It is well known that the Friends are divided into two great denominations. Each has its periodical, one now in its eighth, the other in its fourth year. In the numbers published since the appearance of the Newburyport letter, both these periodicals do not “approve,” but repudiate and denounce the sentiments to which Mr. Webster gave utterance “on the floor of the Senate.”
The Friend’s Intelligencer deals at length with Mr. Webster’s “sentiments” on the “Fugitive Slave Bill;” on the legislation of the north for the protection of its own citizens; on his pseudo discoveries in “physical geography;” and on the “legal construction and effect” of the Texas resolutions; and it condemns them all.
The Friend’s Review dissents not less positively from Mr. Webster’s positions; and both call him severely to account for the defamation of themselves, which his letter implies.
On his “sentiments” respecting fugitive slaves, the “Review” observes that they have yet to learn “that that part of his speech was approved by any member or professor of the society.”
I wish I had space to quote from these able articles, but must forbear.
John G. Whittier, Esq., speaking for the Quakers of New England, gives “a peremptory denial” to Mr. Webster’s statement. I quote the following paragraph from him:—
“Now, we undertake to say that there is not a member of the Society of Friends, in free or slave states, who, whether acting as a magistrate or as citizen, could carry out the provisions of this most atrocious bill, without rendering himself liable to immediate expulsion from a society whose character would be disgraced, and whose discipline would be violated, by such action. It has been, in times past, the misfortune of the Society of Friends to be vilified, caricatured, and misrepresented; but we remember nothing, even in the old days of persecution, so hard to bear as the compliments of the Massachusetts senator. Whatever his ‘authority’ may have been, we do not hesitate to pronounce it unqualifiedly false to the last degree.”
Now what shall be thought of a cause that requires such a series of fabrications as Mr. Webster is here proved to have made, or of the man that can make it!
There are many other points presented by Mr. Webster’s speech of the 7th of March, or by what he has since said and written to defend it, which seem to me as unwarrantable in fact, and as reprehensible in principle, as any above enumerated. I shall close these notes, however, with one comment more; reserving others,—though sincerely hoping never to have occasion to use them.

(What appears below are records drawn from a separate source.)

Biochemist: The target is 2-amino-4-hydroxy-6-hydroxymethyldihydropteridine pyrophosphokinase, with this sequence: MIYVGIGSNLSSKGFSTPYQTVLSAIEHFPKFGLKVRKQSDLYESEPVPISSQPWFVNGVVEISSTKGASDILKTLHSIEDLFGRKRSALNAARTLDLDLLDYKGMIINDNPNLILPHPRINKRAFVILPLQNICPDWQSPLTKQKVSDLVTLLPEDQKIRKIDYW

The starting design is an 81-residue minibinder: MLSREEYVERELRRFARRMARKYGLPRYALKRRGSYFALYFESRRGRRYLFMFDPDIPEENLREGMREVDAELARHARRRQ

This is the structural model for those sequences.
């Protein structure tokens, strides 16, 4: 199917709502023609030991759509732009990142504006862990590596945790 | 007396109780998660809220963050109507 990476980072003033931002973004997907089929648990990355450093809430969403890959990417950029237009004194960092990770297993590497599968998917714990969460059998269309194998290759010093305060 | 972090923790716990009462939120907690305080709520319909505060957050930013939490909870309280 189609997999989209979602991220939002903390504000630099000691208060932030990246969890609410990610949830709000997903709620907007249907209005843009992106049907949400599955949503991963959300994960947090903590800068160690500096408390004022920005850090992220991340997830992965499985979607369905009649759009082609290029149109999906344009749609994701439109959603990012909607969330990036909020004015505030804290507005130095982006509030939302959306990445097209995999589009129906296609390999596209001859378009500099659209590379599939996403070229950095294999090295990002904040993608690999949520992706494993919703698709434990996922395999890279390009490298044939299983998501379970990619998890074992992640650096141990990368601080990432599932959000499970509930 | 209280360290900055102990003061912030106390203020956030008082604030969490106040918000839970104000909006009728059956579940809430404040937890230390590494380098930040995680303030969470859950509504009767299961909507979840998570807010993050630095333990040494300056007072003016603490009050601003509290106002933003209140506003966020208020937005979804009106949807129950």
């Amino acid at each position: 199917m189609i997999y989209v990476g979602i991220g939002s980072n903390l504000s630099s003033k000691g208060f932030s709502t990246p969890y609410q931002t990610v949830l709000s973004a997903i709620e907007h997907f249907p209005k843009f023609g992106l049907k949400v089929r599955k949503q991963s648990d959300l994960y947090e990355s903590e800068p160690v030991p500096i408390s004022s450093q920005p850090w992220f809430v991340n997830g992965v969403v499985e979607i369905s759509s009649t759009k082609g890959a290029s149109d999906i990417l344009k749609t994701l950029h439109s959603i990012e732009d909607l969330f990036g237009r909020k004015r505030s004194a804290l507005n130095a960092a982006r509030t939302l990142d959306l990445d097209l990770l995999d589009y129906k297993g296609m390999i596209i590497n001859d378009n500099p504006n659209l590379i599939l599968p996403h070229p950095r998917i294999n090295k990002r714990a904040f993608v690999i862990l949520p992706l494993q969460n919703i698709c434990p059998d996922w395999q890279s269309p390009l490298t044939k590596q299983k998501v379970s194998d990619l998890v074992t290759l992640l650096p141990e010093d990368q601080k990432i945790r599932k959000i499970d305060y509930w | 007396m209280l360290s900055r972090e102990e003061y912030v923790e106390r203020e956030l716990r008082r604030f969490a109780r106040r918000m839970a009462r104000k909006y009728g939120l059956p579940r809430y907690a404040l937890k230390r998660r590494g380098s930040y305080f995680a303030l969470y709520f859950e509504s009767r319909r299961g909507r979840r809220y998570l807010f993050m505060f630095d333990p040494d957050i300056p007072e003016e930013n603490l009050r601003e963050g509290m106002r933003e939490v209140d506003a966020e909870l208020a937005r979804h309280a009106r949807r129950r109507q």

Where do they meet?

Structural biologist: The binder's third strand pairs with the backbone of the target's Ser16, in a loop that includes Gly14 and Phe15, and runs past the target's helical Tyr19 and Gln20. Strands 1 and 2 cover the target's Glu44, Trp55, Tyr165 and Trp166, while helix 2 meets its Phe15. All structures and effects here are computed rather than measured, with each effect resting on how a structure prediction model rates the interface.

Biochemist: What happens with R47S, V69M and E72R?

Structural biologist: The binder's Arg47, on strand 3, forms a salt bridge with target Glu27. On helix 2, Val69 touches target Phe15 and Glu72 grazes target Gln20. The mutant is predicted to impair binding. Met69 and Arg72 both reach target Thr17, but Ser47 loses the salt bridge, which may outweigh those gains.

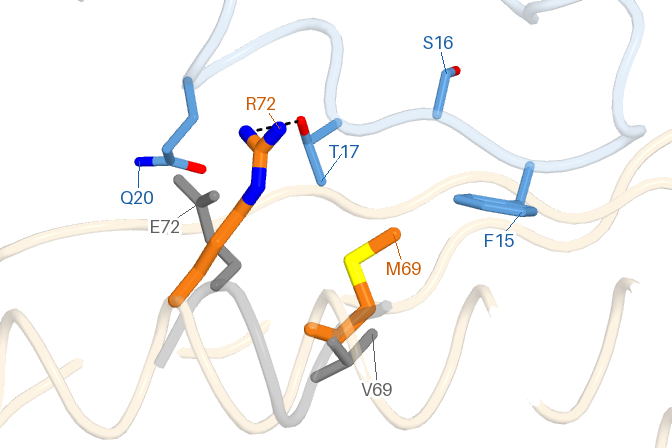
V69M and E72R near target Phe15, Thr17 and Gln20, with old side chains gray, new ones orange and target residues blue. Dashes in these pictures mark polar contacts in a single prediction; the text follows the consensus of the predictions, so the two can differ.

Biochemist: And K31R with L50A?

Among the excoriations with which Mr. Webster amused himself and his southern new-born pro-slavery admirers, on the 7th of March last, he flayed nobody half so deeply or so complacently, as he did his old fellow-senators, Messrs. Dix, of New York, and Niles, of Connecticut. He scored them to the living flesh, and then soothed their smarting wounds by vitriol and caustic, as though he loved them. Their agency in the Texas swindle, he made odiously conspicuous. He taunted them with heart-piercing innuendo for their compulsory retirement from public life. And then he portrayed them as occupying their enforced vacation in attempting to rouse the people to save those regions from the curse of slavery, which, but for their sins, never would have been exposed to it. He worked up the scene so graphically, that every one mocked at their contemptible plight, and at the ridiculous contrast between the swiftness of their offence and the lameness of their expiation. The effect was dramatic. The pro-slavery part of the gallery and the floor responded with a shout of laughter. Yet devoted and long-tried friends of Mr. Webster were there, whom no darkness of blindness could prevent from seeing that his bitter sarcasm against the ex-senators, though calculated to make the “unskilful laugh,” must make the “judicious grieve.” They could not fail to see that he, Mr. Webster himself, at that very moment, was occupying precisely the same pro-slavery ground, which Messrs. Dix and Niles had occupied, when they brought in Texas and “reännexed” California and New Mexico. He was exerting all his great talents to do an act of precisely the same character which Messrs. Dix and Niles had done;—that is, to open new territory to slavery. And doubtless the first thought which arose in many a mind was the same melancholy one which spontaneously arose in my own, that should he succeed in arguing down, or laughing down the “Wilmot” as he twice scornfully called the great proviso of freedom; and should he then betake himself to penitence and prayer, and by years of effort, strive to stay back from slavery the regions he had doomed to it, he would only have elevated himself to the very “platform” on which Messrs. Dix and Niles stood when he made them the objects of his taunts and ridicule!